» PROBLEM DETAILS
Below this line are records; write out exactly the lines from the one containing "D31E in CDR1" through the one containing "## Trial 10: G30S and D55G", with the pictures left out.

Items listed in a dataset
= Beginning of Section =

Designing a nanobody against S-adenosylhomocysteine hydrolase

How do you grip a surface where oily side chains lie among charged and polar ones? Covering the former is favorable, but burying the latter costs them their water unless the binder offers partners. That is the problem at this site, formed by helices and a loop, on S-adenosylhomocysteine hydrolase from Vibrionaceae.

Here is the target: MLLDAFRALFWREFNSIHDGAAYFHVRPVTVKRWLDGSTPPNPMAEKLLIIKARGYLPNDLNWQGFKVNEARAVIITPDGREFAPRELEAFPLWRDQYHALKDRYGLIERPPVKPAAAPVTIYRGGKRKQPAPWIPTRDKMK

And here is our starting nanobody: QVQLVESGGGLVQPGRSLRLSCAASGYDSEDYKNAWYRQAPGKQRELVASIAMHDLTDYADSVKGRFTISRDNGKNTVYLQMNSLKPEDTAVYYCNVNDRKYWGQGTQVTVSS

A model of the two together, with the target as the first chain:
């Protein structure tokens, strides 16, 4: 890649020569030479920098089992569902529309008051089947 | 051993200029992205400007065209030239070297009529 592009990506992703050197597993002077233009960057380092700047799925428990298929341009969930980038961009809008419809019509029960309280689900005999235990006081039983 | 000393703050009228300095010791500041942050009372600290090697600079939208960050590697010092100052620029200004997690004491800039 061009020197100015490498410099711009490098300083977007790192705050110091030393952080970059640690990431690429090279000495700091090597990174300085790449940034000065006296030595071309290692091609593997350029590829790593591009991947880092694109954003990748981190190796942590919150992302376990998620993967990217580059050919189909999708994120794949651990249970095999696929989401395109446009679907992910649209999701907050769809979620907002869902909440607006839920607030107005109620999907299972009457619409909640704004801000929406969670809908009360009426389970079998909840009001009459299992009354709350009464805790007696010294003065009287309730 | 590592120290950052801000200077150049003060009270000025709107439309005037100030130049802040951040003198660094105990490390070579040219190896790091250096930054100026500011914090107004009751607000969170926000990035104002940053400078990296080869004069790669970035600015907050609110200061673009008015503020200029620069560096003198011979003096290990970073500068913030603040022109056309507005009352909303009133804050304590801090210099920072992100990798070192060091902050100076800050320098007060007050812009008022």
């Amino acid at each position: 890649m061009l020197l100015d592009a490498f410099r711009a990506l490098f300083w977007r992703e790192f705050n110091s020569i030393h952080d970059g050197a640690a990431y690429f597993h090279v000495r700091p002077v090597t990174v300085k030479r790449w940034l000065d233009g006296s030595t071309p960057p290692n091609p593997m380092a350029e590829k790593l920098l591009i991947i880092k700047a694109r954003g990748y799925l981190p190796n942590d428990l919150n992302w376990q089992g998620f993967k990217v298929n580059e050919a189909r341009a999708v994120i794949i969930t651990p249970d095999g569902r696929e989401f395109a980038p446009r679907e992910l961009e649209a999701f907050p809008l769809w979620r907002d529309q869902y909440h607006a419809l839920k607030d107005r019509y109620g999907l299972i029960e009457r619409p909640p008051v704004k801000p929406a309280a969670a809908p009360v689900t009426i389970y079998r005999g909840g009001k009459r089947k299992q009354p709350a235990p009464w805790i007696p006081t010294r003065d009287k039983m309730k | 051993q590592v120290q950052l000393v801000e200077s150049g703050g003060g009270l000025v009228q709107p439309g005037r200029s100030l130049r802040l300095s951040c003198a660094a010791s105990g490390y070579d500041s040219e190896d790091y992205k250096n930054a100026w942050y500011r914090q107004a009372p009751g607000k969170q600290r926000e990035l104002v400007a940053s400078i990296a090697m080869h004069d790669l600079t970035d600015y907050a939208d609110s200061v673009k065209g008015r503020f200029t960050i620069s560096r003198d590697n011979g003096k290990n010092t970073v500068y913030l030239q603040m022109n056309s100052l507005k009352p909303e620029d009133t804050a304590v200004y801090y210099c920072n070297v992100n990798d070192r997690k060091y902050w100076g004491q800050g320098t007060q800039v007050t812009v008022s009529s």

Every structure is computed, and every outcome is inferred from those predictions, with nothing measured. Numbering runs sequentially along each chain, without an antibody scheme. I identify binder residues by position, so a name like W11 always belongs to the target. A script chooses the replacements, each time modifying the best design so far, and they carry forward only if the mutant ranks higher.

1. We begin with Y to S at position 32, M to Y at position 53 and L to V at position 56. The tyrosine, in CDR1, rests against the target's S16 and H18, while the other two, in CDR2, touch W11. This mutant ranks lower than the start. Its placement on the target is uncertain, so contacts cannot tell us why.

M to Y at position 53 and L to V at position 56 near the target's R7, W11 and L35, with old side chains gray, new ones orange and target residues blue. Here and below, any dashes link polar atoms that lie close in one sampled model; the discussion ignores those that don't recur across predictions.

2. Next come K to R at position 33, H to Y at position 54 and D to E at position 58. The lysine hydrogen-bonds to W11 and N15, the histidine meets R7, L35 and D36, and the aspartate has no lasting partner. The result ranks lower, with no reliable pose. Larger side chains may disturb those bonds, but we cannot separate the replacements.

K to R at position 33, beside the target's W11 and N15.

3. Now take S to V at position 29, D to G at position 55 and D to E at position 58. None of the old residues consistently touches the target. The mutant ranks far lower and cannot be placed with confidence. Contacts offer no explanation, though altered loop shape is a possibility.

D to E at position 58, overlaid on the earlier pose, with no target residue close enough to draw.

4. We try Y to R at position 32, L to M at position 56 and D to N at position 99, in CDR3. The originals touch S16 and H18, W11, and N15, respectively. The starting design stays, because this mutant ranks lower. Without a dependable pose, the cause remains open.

= End of Section =
= Beginning of Section =

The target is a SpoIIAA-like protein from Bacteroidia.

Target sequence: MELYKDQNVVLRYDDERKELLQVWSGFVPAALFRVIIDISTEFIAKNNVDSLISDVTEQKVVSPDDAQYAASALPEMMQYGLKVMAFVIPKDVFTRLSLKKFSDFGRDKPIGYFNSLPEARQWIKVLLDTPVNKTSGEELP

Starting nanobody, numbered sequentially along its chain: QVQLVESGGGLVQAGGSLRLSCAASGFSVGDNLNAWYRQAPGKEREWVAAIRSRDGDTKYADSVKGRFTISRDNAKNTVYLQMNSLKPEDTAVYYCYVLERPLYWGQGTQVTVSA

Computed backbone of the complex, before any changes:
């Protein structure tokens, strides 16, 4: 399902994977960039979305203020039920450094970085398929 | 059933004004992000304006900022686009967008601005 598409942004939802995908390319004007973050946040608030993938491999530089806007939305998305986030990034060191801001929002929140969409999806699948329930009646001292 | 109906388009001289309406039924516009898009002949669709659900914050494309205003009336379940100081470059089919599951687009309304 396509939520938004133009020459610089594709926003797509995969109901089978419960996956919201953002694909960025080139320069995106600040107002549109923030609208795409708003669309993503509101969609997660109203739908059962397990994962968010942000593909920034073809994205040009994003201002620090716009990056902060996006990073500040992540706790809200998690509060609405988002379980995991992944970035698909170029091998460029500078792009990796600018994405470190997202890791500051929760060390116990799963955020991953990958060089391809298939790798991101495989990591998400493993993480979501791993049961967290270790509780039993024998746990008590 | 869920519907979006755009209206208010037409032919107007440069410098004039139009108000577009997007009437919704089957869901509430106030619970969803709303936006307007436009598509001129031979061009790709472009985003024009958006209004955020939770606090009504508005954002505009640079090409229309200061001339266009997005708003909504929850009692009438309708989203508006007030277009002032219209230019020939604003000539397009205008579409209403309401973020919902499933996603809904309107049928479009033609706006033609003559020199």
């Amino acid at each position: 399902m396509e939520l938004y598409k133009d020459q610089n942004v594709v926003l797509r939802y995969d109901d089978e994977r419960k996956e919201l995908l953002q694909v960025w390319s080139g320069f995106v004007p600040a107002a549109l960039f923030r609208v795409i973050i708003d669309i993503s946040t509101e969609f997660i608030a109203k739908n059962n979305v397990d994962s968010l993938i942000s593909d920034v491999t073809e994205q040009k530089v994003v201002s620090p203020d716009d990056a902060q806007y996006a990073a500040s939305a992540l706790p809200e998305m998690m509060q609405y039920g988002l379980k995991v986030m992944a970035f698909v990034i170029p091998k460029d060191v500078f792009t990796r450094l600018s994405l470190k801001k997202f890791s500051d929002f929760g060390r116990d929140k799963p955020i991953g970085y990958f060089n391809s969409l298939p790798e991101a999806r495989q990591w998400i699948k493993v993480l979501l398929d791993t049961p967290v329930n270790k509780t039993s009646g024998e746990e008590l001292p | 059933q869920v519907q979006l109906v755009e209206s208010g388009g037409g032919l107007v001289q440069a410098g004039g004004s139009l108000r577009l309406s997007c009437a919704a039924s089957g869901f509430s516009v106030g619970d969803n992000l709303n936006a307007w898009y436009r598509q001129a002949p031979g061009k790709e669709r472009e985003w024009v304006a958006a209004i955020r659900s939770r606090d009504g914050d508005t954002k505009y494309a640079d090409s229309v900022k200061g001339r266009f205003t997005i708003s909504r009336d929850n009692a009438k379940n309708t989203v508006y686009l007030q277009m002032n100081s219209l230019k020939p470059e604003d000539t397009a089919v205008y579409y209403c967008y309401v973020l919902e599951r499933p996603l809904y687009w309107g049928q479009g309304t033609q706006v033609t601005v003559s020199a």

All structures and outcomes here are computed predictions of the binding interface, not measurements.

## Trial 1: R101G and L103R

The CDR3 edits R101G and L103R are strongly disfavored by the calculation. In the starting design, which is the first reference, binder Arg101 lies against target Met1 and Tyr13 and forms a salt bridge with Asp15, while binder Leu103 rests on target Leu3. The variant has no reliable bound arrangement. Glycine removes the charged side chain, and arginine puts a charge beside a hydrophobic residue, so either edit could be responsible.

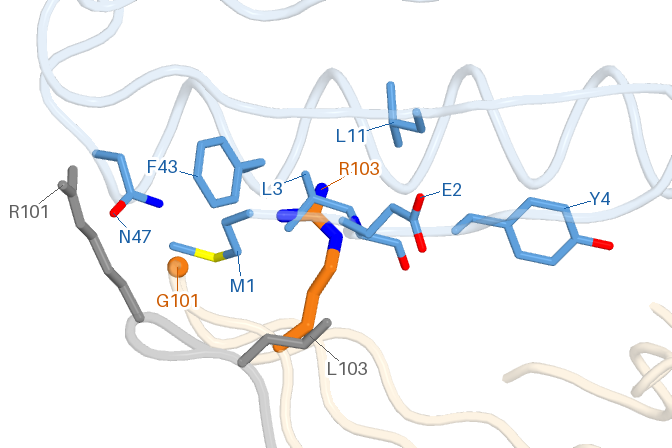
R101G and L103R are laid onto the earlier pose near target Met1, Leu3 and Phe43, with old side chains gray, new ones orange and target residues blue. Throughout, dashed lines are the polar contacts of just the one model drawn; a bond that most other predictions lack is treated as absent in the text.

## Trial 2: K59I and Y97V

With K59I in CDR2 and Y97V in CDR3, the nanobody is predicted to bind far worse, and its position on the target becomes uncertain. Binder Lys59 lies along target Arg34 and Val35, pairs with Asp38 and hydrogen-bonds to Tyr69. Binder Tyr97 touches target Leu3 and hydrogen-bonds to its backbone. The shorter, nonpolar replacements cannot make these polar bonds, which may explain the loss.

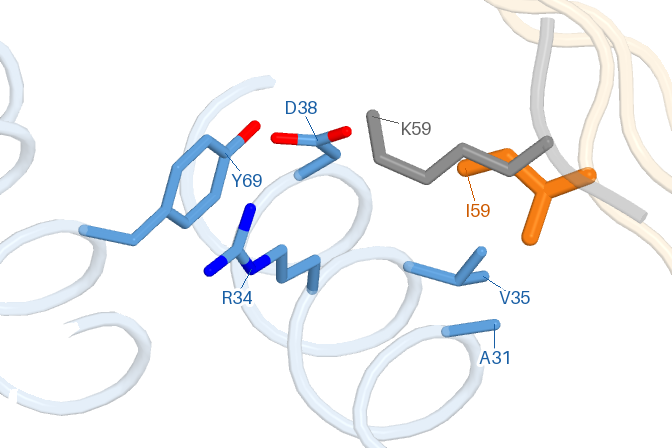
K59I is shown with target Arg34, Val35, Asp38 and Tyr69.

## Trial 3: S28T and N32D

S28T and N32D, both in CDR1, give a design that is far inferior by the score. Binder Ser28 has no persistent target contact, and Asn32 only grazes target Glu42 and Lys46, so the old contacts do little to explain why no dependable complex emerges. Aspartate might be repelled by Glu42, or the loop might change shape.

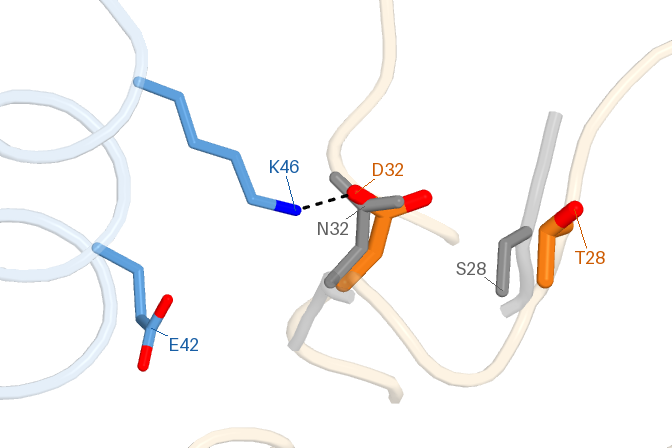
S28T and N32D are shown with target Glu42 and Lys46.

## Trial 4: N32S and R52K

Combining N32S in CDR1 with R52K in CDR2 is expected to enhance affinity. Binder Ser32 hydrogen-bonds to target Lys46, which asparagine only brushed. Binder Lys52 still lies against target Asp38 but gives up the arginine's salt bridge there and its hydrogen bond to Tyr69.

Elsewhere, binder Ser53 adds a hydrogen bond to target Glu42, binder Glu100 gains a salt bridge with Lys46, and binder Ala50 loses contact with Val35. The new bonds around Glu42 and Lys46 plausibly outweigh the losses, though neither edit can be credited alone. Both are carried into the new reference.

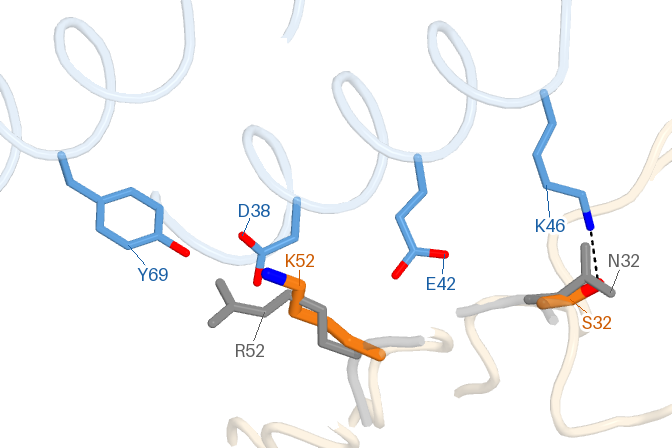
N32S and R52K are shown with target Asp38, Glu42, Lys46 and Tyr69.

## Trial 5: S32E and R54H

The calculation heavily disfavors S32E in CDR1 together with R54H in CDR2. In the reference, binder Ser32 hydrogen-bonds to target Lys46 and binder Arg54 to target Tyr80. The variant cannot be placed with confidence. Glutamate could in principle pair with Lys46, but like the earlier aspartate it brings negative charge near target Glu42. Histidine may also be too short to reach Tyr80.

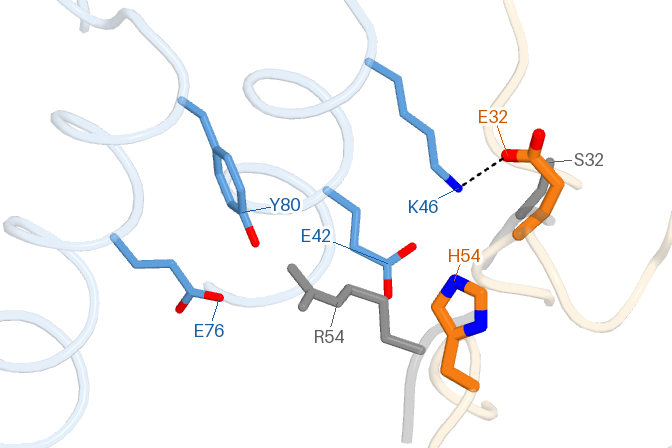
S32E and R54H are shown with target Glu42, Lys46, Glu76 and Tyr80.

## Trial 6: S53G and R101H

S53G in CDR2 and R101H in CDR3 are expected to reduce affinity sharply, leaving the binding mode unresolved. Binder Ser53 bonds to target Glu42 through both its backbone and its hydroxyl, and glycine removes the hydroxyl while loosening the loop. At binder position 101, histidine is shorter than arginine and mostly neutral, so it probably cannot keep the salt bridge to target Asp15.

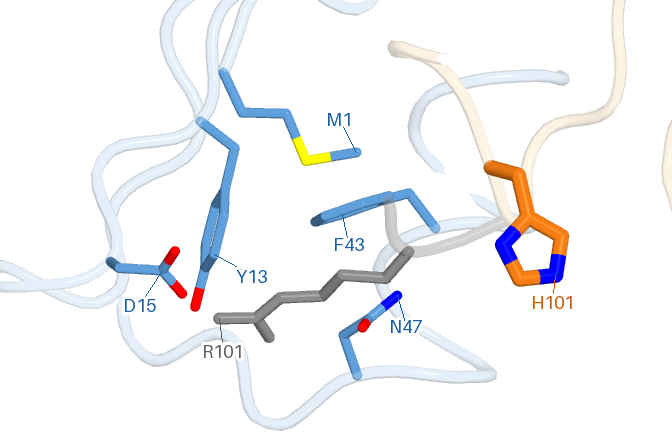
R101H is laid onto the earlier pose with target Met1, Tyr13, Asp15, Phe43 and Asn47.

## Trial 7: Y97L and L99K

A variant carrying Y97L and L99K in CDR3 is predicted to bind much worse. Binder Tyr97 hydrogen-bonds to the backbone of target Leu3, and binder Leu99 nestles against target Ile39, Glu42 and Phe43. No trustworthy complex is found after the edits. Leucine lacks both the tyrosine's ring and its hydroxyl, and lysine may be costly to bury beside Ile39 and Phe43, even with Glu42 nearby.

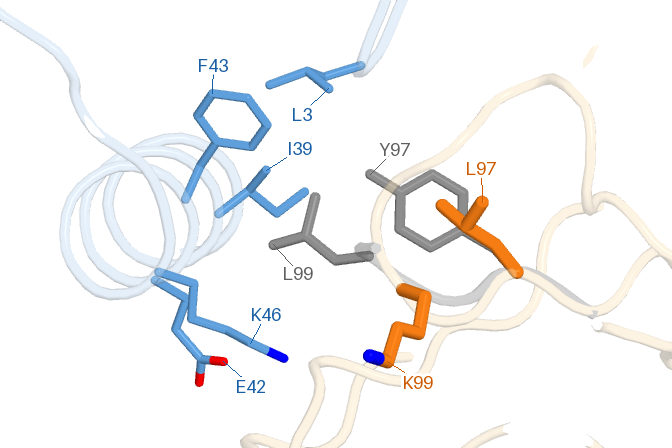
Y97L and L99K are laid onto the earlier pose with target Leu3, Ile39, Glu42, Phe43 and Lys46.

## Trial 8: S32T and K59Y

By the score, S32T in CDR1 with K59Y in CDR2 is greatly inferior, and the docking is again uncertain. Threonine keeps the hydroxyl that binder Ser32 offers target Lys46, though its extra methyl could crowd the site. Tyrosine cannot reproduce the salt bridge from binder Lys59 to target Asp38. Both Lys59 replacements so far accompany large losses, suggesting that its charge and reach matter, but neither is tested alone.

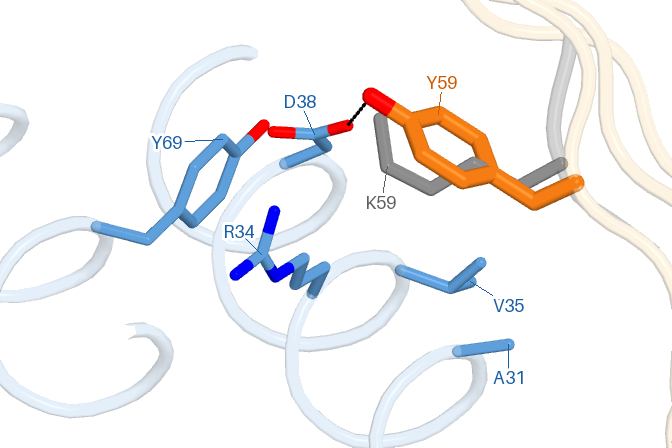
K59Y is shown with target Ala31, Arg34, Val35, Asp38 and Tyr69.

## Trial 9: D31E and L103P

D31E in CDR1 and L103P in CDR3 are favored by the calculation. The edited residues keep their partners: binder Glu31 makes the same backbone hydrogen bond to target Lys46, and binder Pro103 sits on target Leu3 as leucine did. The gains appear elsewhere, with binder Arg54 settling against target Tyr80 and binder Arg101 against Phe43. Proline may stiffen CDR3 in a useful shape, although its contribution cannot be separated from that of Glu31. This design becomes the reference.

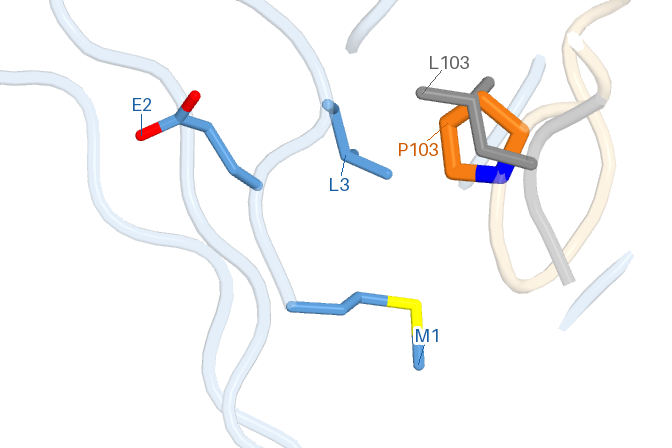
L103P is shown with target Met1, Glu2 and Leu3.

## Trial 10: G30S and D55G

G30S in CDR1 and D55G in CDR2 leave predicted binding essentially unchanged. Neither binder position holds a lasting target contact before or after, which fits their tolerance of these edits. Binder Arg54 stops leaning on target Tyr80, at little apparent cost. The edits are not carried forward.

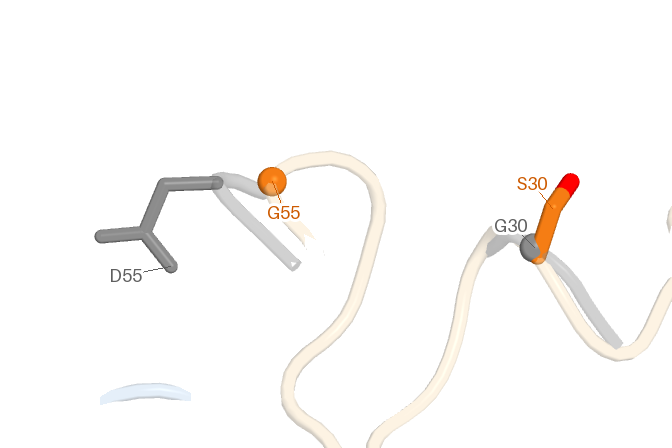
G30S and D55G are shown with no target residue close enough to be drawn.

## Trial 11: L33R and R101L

= End of Section =

» ANSWER SECTION
D31E in CDR1 and L103P in CDR3 are favored by the calculation. The edited residues keep their partners: binder Glu31 makes the same backbone hydrogen bond to target Lys46, and binder Pro103 sits on target Leu3 as leucine did. The gains appear elsewhere, with binder Arg54 settling against target Tyr80 and binder Arg101 against Phe43. Proline may stiffen CDR3 in a useful shape, although its contribution cannot be separated from that of Glu31. This design becomes the reference.

L103P is shown with target Met1, Glu2 and Leu3.

## Trial 10: G30S and D55G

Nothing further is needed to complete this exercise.